#### Instructions to follow
Show the lines of the material that contain the word "could".

#### Dataset records
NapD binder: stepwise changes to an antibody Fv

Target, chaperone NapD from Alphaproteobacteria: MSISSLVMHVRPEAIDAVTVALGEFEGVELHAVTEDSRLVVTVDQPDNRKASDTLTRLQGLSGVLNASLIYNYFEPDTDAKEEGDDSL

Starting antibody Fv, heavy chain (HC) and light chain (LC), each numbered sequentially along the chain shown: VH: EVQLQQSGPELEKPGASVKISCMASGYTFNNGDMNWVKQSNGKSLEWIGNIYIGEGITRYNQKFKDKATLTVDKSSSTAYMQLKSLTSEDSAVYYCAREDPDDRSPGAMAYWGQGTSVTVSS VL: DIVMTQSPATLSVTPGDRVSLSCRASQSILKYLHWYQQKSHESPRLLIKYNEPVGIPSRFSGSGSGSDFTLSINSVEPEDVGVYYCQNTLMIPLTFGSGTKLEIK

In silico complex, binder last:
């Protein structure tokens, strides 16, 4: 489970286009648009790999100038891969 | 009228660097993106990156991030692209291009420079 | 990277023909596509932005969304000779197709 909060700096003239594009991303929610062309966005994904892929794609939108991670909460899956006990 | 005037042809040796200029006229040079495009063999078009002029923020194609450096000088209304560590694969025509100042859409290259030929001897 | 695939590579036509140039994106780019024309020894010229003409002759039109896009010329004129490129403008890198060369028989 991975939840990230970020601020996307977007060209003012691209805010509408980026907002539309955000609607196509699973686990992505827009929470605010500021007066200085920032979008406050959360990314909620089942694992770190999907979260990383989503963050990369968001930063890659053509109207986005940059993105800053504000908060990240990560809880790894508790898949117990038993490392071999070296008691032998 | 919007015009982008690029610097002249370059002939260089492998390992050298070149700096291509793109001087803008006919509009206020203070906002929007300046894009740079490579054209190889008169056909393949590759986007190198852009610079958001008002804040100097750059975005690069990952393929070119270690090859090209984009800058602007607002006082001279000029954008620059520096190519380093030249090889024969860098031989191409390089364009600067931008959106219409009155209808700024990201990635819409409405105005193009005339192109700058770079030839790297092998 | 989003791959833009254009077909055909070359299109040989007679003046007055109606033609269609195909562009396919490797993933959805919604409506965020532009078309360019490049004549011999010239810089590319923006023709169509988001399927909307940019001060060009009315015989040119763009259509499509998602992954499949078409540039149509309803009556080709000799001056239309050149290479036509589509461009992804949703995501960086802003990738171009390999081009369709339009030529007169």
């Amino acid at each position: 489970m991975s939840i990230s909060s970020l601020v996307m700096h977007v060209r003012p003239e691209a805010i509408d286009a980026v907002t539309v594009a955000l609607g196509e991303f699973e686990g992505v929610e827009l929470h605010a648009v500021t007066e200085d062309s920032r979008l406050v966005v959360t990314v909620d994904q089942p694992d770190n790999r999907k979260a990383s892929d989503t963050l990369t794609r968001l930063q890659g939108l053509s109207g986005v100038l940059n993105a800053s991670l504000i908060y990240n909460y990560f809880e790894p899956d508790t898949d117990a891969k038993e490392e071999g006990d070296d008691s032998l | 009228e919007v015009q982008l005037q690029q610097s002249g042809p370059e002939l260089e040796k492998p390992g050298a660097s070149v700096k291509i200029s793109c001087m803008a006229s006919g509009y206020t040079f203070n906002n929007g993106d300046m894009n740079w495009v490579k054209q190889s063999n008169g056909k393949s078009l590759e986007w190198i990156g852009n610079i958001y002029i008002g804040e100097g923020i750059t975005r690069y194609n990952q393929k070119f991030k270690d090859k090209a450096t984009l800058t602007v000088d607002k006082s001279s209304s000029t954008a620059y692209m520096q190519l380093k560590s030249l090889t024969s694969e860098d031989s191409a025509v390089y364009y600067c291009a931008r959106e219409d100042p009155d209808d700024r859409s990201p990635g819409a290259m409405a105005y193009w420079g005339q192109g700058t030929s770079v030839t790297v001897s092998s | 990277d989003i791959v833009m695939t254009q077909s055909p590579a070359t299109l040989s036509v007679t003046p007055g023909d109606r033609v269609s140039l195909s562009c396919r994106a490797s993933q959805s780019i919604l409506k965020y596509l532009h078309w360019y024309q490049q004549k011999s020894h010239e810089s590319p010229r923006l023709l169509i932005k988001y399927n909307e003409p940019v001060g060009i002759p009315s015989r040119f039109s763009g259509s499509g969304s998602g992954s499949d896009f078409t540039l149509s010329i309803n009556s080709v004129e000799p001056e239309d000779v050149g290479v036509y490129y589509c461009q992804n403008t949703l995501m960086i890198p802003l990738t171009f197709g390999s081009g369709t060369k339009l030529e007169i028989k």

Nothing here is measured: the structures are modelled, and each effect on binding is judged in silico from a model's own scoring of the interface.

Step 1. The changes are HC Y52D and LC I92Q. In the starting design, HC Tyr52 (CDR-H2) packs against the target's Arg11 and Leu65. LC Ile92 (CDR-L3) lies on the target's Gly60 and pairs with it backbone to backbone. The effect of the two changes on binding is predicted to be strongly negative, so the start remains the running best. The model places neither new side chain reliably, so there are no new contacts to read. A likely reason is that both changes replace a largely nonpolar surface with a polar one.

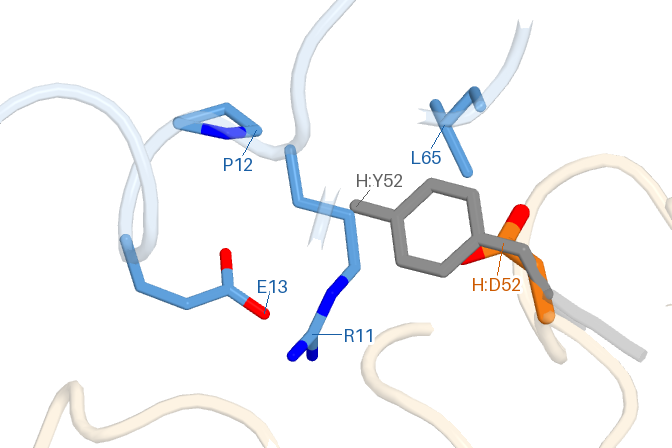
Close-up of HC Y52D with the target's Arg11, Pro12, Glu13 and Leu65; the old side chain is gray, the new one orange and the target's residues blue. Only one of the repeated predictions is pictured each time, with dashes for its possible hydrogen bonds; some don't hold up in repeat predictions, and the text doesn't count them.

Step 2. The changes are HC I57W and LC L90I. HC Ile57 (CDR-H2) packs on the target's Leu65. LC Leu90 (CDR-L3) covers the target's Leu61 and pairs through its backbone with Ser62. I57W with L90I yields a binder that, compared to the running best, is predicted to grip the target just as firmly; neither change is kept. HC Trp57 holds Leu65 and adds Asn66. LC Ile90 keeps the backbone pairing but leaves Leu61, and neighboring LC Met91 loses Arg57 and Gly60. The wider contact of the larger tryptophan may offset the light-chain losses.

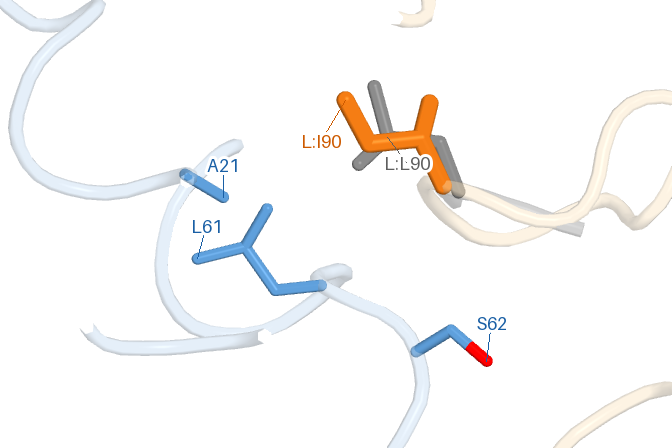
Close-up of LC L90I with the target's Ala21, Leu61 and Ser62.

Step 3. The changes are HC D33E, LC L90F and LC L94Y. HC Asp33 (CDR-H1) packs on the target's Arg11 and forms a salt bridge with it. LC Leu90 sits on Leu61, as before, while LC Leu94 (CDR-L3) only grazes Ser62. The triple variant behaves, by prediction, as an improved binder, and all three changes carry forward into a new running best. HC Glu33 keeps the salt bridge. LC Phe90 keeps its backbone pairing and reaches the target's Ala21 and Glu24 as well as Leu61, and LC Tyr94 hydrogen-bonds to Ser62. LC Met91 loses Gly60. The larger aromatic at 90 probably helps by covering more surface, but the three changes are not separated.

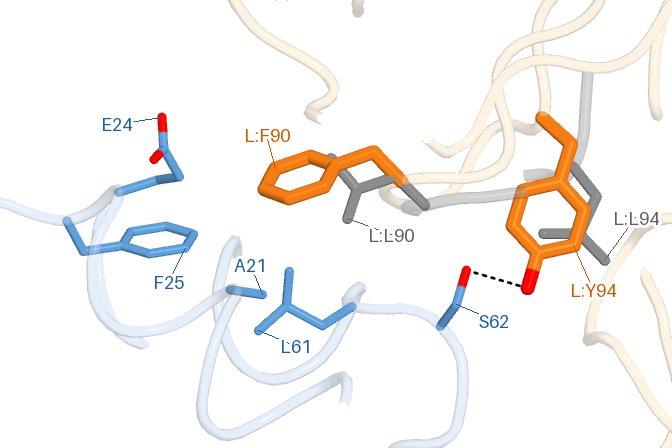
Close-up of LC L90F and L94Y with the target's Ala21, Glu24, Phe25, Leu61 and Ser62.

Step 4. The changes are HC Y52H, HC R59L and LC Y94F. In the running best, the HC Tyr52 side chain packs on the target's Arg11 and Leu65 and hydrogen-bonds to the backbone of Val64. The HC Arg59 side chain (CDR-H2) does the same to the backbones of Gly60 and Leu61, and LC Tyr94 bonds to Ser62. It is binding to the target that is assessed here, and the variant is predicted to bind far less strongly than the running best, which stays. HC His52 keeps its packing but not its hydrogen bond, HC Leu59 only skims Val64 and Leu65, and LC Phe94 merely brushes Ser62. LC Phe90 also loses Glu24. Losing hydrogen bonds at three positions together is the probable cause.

...

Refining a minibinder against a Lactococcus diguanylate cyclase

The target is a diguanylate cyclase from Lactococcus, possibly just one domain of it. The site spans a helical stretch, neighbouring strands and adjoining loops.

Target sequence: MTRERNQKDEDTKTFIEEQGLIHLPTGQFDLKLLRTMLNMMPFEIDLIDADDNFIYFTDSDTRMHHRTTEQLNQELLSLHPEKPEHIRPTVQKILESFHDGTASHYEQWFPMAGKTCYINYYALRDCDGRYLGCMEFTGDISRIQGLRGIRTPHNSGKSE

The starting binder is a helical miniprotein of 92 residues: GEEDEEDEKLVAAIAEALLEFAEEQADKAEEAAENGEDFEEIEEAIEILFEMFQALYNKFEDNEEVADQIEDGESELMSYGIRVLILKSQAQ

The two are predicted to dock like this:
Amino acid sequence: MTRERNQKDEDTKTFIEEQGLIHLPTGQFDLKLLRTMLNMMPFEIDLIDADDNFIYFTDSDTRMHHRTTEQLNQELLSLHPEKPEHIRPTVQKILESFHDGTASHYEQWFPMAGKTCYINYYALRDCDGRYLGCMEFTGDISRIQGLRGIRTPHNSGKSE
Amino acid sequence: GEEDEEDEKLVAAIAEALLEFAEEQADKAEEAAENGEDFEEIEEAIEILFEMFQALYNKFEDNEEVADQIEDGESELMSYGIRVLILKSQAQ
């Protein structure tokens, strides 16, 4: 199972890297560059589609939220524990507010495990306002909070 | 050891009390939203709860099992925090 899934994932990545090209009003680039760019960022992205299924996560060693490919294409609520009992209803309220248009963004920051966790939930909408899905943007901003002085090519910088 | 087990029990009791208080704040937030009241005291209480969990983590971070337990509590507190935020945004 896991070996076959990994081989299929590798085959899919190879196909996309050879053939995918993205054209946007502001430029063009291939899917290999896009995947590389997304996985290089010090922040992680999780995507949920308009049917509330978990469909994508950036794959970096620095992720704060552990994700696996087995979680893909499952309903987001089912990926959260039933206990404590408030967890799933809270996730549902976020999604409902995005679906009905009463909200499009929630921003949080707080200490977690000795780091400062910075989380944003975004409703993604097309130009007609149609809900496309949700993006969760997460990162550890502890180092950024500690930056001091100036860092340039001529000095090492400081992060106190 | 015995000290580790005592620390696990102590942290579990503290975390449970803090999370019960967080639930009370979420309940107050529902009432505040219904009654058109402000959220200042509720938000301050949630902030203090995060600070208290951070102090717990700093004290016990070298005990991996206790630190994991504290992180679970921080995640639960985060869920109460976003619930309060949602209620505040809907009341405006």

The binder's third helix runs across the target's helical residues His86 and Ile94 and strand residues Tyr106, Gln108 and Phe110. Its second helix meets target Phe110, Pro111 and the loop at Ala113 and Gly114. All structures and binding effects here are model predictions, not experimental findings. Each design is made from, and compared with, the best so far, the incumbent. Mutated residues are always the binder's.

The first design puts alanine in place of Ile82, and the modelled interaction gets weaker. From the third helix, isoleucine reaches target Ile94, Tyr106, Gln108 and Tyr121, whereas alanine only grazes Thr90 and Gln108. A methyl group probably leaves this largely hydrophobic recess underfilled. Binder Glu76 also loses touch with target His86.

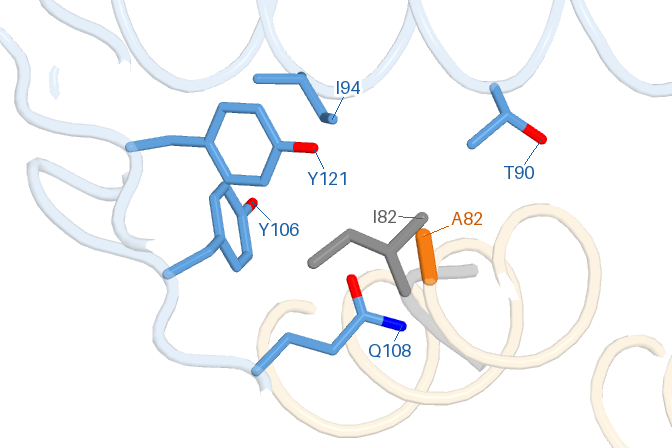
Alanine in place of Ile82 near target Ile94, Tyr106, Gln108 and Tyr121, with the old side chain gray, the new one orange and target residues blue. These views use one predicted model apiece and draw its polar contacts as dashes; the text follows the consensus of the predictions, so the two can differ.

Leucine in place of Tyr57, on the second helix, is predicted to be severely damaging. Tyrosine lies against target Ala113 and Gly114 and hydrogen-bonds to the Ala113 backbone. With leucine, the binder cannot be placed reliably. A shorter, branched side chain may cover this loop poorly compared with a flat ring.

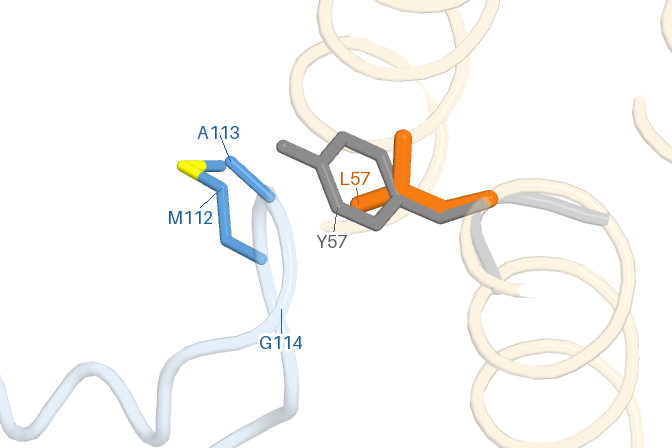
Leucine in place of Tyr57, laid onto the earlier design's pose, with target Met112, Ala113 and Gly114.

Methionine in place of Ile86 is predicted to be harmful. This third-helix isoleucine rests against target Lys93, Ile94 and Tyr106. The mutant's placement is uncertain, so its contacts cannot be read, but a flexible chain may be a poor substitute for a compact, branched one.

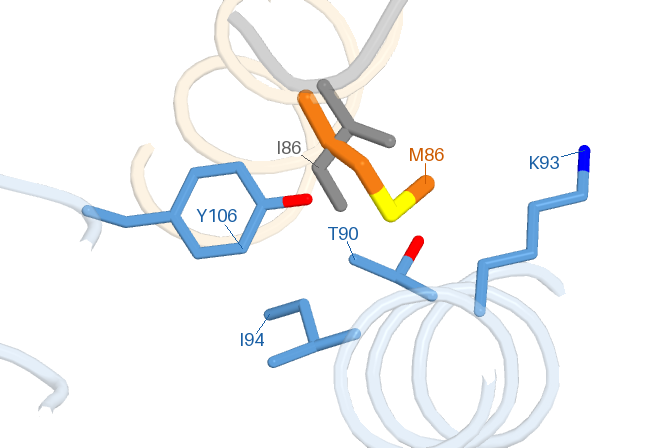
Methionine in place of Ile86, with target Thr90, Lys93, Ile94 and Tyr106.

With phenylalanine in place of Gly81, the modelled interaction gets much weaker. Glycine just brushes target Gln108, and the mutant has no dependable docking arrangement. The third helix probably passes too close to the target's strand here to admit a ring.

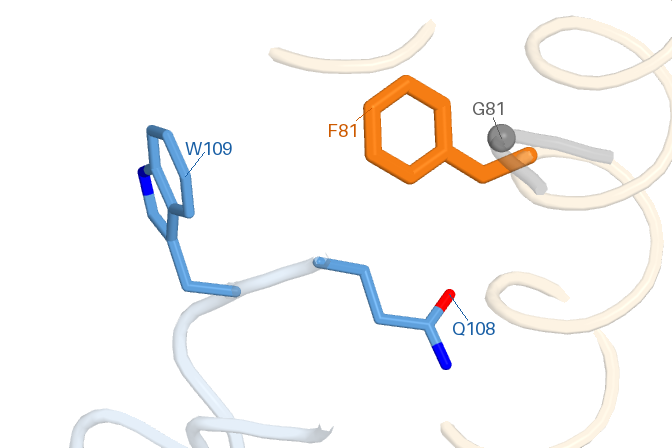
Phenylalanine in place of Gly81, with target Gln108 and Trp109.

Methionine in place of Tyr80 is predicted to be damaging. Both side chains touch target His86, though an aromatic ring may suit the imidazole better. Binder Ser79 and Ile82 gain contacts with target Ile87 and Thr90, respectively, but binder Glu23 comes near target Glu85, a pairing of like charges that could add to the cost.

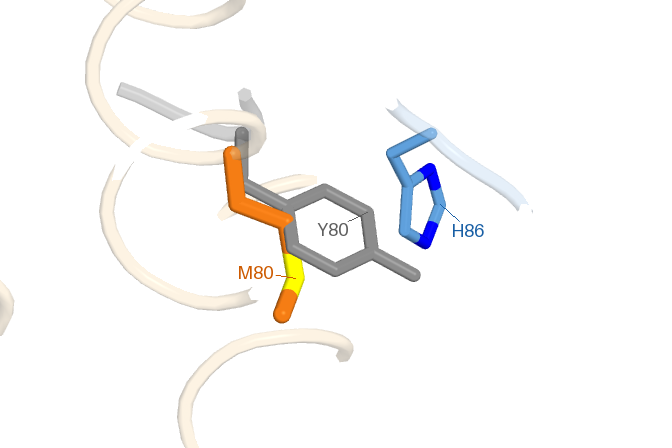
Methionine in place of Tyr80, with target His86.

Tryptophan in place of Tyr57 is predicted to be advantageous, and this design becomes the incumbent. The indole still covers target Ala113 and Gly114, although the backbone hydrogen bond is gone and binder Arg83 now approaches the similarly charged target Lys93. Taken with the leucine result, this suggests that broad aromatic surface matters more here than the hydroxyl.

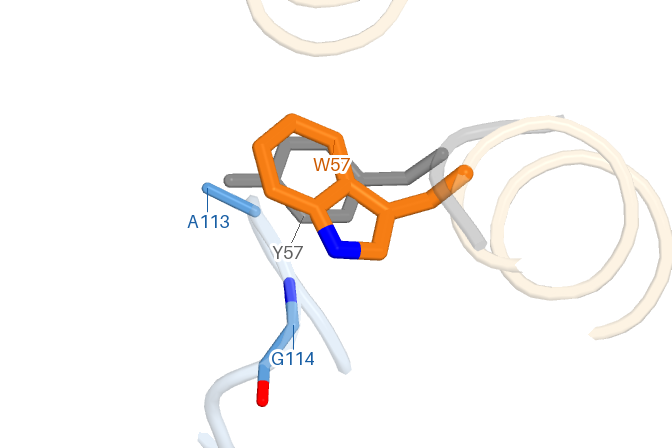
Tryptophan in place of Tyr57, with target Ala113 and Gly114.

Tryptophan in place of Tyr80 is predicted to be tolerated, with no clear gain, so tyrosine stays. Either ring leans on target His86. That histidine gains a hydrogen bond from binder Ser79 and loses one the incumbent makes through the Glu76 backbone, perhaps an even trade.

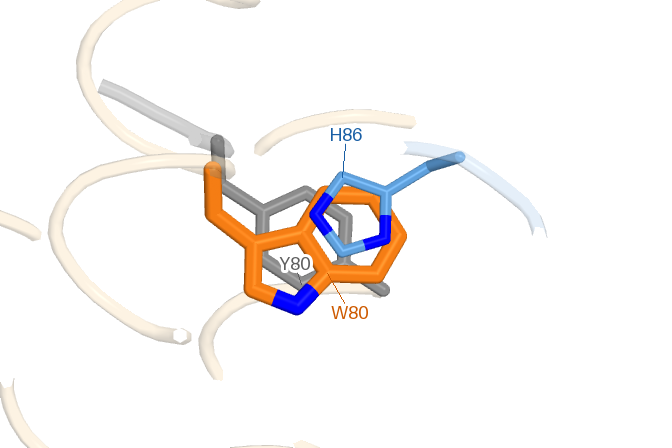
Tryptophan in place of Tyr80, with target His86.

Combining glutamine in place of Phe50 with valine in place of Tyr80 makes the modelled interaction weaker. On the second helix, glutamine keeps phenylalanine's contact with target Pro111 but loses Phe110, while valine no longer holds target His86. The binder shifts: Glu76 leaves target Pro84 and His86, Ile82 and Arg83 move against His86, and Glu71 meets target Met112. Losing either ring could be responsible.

#### Response box
Methionine in place of Tyr80 is predicted to be damaging. Both side chains touch target His86, though an aromatic ring may suit the imidazole better. Binder Ser79 and Ile82 gain contacts with target Ile87 and Thr90, respectively, but binder Glu23 comes near target Glu85, a pairing of like charges that could add to the cost.
Combining glutamine in place of Phe50 with valine in place of Tyr80 makes the modelled interaction weaker. On the second helix, glutamine keeps phenylalanine's contact with target Pro111 but loses Phe110, while valine no longer holds target His86. The binder shifts: Glu76 leaves target Pro84 and His86, Ile82 and Arg83 move against His86, and Glu71 meets target Met112. Losing either ring could be responsible.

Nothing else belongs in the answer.